In store after store along Milwaukee Avenue, Polish business owners lament the drop in business they’ve seen over the last 25 years. “Now it’s worse. Much less people than before,” said Danna Pluta, owner of the Podlasie Club, a dance venue and bar. “Three-quarters less people than there were before.”
Pogorzelski and others attribute Polish Village’s decline to three factors. First, many Polish immigrants in Chicago moved to the suburbs once they were more established in their lives. Then in 2004, Poland joined the European Union, opening all of Europe to Polish workers. Finally, the Great Recession of 2008 drove many Poles from Chicago back to Poland for a better economy.
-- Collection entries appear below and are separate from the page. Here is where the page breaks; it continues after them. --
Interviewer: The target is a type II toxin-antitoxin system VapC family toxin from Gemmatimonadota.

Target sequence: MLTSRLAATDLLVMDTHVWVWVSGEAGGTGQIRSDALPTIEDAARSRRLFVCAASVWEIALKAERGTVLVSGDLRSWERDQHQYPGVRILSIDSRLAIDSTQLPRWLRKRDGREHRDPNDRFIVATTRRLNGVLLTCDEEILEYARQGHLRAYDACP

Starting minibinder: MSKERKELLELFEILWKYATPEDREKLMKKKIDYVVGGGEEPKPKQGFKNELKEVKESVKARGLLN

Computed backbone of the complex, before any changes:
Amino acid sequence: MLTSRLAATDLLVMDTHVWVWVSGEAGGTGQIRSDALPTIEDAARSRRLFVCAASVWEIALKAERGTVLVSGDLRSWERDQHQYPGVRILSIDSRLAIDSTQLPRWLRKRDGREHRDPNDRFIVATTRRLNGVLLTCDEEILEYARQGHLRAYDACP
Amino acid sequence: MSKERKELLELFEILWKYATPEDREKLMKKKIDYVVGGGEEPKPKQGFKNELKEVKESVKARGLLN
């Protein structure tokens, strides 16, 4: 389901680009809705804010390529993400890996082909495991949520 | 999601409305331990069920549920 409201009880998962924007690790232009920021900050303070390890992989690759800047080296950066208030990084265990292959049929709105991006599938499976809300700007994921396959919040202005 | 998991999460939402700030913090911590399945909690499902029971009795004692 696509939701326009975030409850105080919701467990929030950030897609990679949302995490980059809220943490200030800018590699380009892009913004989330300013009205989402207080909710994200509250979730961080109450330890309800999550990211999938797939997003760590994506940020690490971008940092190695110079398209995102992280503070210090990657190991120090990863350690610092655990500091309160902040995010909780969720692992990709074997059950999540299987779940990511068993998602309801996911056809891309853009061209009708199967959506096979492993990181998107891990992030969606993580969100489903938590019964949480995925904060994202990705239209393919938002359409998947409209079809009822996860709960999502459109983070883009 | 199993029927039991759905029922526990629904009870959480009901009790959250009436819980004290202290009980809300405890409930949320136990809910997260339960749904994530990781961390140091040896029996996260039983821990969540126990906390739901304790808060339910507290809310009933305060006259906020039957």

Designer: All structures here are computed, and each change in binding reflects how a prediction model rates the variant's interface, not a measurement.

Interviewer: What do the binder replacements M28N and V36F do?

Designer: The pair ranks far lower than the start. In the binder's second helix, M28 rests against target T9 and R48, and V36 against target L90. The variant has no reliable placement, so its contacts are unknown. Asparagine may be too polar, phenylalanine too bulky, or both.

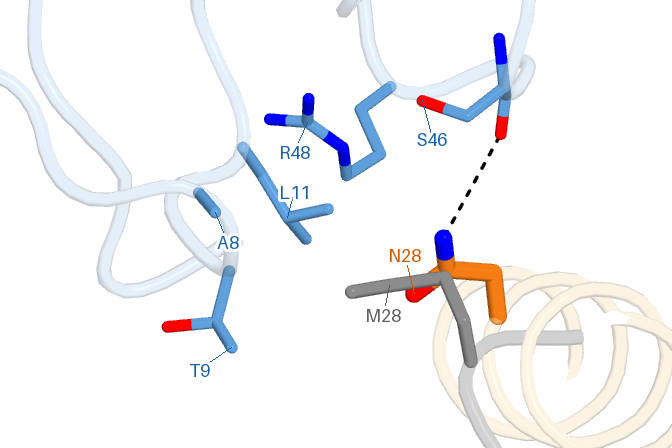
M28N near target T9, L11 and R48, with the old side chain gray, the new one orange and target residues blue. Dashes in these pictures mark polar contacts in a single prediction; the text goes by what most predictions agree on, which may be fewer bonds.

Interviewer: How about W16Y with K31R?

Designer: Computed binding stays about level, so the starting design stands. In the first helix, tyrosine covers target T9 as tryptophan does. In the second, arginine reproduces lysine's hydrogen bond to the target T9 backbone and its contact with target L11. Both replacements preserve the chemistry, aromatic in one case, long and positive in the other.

With less Poles moving to the U.S. for work, Pluta hopes a new Visa Waiver Program will boost tourism and help make up for it. “She’s like please, save this district. This is so beautiful, this location,” Pogorzelski translated for Pluta, “she asked me to tell you how good it is, and we need to make sure we save this area.”
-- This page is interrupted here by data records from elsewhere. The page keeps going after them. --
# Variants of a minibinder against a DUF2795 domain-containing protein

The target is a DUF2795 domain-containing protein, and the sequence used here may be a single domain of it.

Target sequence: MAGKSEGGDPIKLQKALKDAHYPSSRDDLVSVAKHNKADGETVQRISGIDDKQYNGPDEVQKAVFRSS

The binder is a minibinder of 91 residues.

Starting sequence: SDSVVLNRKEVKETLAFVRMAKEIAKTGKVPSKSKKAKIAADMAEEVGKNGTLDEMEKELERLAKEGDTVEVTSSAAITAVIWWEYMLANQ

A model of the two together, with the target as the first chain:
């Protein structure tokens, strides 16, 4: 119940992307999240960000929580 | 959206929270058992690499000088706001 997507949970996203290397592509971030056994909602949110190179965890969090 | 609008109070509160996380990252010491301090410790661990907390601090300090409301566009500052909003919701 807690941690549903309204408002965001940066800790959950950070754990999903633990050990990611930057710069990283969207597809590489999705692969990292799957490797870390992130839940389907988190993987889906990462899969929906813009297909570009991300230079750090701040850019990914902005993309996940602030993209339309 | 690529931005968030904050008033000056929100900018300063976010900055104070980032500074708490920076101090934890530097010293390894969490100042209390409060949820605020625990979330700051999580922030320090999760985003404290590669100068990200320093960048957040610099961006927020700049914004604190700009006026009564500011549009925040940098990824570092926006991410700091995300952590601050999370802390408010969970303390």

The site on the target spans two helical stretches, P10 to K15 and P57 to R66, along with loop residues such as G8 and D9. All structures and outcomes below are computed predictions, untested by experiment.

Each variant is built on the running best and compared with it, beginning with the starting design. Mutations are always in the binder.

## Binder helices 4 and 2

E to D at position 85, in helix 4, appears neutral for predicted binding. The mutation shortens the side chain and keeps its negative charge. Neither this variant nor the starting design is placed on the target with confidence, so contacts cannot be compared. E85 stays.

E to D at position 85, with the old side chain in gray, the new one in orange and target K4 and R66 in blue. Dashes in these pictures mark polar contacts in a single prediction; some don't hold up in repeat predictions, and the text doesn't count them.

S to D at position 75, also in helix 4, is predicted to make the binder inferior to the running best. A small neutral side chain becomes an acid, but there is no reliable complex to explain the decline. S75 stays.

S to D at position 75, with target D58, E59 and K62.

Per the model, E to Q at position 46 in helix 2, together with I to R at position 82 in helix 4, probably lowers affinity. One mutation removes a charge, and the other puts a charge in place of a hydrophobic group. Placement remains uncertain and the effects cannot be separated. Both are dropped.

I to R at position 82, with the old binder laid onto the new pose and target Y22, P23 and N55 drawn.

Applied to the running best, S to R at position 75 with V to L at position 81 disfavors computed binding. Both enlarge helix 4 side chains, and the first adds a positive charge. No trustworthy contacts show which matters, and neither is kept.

But it could be dangerous for Pluta and others to place all their hope in tourism. Immigration reform is not a done deal, and the changes to the Visa Waiver Program might get dropped from the bill. Plus, who can say if Polish tourists will even want to come here?
“Really, to be honest, you have to be very realistic and honest with yourself. You’re hoping more than anything else,” said Peter Bacik, owner of First Choice Bacik Deli. Bacik worries Polish tourists might visit Polish communities in Connecticut and New York before they think about Chicago.
Bacik’s speaking from experience. His father once owned a deli in Polish Village, but it closed when the neighborhood started changing. “Nothing lasts forever,” said Bacik. He said local business owners shouldn’t count on immigration reform to give Polish Village a boost. Instead, they should worry about finding customers who are already here.
That’s what he and his wife did when they opened their own deli about 20 years ago. They’re still on Milwaukee Avenue — but 10 miles north of Polish Village, in Niles.